O indicativo mais significativo desta pesquisa é que existe sim a possibilidade de um 2º turno em São Paulo com uma candidatura de esquerda, de oposição a Bolsonaro e ao tucanistão neoliberal paulista - sob a forma de Dória e Bruno Covas. As pesquisas anteriores aparentavam um quadro consolidado onde Covas e Russomanno encaminhavam a ida ao 2º turno. Boulos crescia e seguia em terceiro, mas com considerável distância. A partir do crescimento da campanha e da percepção identificada na pesquisa, a reta final desenha-se com reviravoltas. E o que poderia ser um cenário hipotético - pelo que a média das pesquisas mostravam - tornou-se uma disputa possível.
Russomanno buscou ocupar sem mediações o espaço da popularidade de Bolsonaro, porém, não contava que o prestígio do presidente estaria em tamanha queda nas grandes capitais. Segundo pesquisa do Ibope (JE 01432/2020), Bolsonaro tem 48% de ruim ou péssimo na cidade, 26% regular. Os seus 24% de apoio podem ser o suficiente para levar uma candidatura sua ao segundo turno, mas ocorre que a direita bolsonarista ou a 'nova direita" visceralmente anti-socialista, está fragmentada em São Paulo.

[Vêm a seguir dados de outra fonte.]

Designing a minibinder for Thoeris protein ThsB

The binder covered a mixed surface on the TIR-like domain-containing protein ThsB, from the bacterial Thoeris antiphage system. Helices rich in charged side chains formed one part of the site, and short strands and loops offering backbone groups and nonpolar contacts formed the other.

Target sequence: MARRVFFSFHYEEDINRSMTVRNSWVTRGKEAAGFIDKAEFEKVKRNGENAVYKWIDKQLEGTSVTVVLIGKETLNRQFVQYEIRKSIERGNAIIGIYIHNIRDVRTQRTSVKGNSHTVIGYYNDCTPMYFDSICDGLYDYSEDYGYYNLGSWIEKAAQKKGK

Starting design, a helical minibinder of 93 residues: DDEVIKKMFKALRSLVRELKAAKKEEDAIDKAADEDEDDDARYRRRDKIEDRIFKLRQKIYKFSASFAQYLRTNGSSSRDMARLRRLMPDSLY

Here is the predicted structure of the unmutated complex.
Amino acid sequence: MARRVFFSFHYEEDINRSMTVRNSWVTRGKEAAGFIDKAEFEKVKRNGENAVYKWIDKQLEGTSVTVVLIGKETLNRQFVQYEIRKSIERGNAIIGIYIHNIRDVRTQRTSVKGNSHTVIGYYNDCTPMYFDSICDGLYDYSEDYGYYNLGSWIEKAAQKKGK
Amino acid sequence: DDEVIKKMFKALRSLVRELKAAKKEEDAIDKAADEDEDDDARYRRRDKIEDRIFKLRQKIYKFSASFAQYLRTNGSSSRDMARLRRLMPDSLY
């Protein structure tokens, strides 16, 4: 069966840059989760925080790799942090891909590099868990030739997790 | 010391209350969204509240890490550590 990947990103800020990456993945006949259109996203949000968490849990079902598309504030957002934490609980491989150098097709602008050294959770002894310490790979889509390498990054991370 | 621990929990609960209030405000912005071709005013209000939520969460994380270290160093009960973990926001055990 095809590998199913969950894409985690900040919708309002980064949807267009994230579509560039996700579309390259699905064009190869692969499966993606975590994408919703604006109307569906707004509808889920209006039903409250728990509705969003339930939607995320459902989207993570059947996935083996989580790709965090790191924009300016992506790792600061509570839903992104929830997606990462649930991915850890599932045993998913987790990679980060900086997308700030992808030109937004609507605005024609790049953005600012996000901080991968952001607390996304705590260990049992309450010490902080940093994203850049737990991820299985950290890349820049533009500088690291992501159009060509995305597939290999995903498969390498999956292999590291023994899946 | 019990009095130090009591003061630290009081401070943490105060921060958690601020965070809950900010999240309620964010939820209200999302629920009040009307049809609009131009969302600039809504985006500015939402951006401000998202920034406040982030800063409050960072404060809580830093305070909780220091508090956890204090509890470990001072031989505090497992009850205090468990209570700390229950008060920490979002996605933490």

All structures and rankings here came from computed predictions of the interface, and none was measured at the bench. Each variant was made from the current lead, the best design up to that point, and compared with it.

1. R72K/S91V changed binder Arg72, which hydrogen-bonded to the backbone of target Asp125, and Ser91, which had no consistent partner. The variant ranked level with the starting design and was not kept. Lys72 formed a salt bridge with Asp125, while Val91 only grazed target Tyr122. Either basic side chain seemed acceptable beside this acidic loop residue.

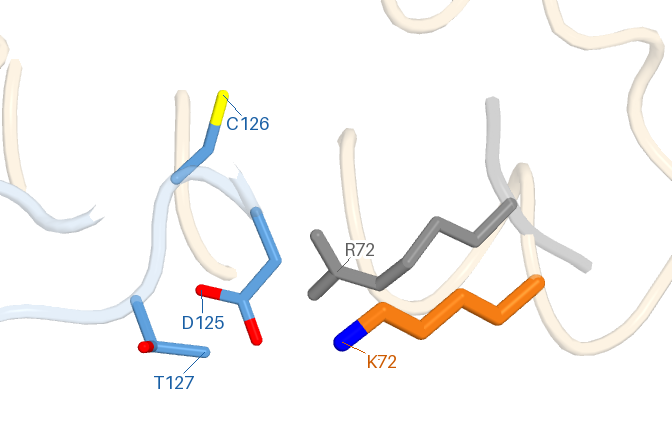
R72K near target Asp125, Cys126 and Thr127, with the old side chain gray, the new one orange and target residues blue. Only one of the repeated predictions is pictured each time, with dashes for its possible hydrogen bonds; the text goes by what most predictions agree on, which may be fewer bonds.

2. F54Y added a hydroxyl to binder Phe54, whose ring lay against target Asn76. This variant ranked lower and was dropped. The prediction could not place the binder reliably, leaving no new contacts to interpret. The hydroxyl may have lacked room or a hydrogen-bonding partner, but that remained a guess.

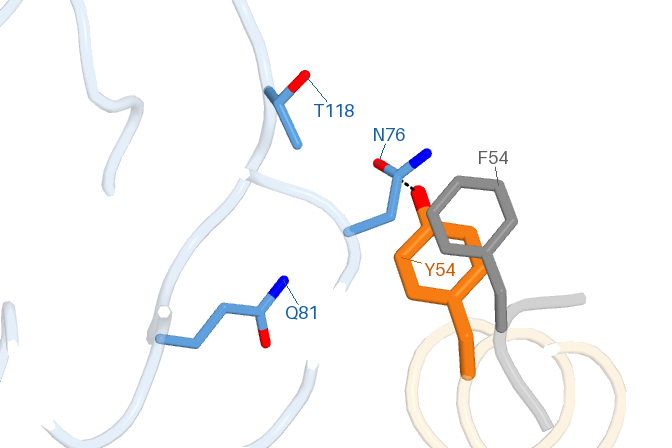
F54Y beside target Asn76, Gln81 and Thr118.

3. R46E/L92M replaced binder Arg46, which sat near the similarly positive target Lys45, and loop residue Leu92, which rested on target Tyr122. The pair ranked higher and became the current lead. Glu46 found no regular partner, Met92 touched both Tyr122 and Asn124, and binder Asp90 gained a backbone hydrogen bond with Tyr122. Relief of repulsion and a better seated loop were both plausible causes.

De quebra, Bolsonaro resolveu ter outro surto de negacionismo com a polêmica da vacina, voltando a desprezar a vida num momento em que a pandemia, embora desacelere na cidade, tem já acumulados níveis trágicos de casos e óbitos. A última declaração do presidente genocida, de ‘não entender o porquê da pressa por uma vacina’, mostra novamente sua sanha genocida num país que ainda morrem entre 400 a 500 pessoas por dia, em média, da doença.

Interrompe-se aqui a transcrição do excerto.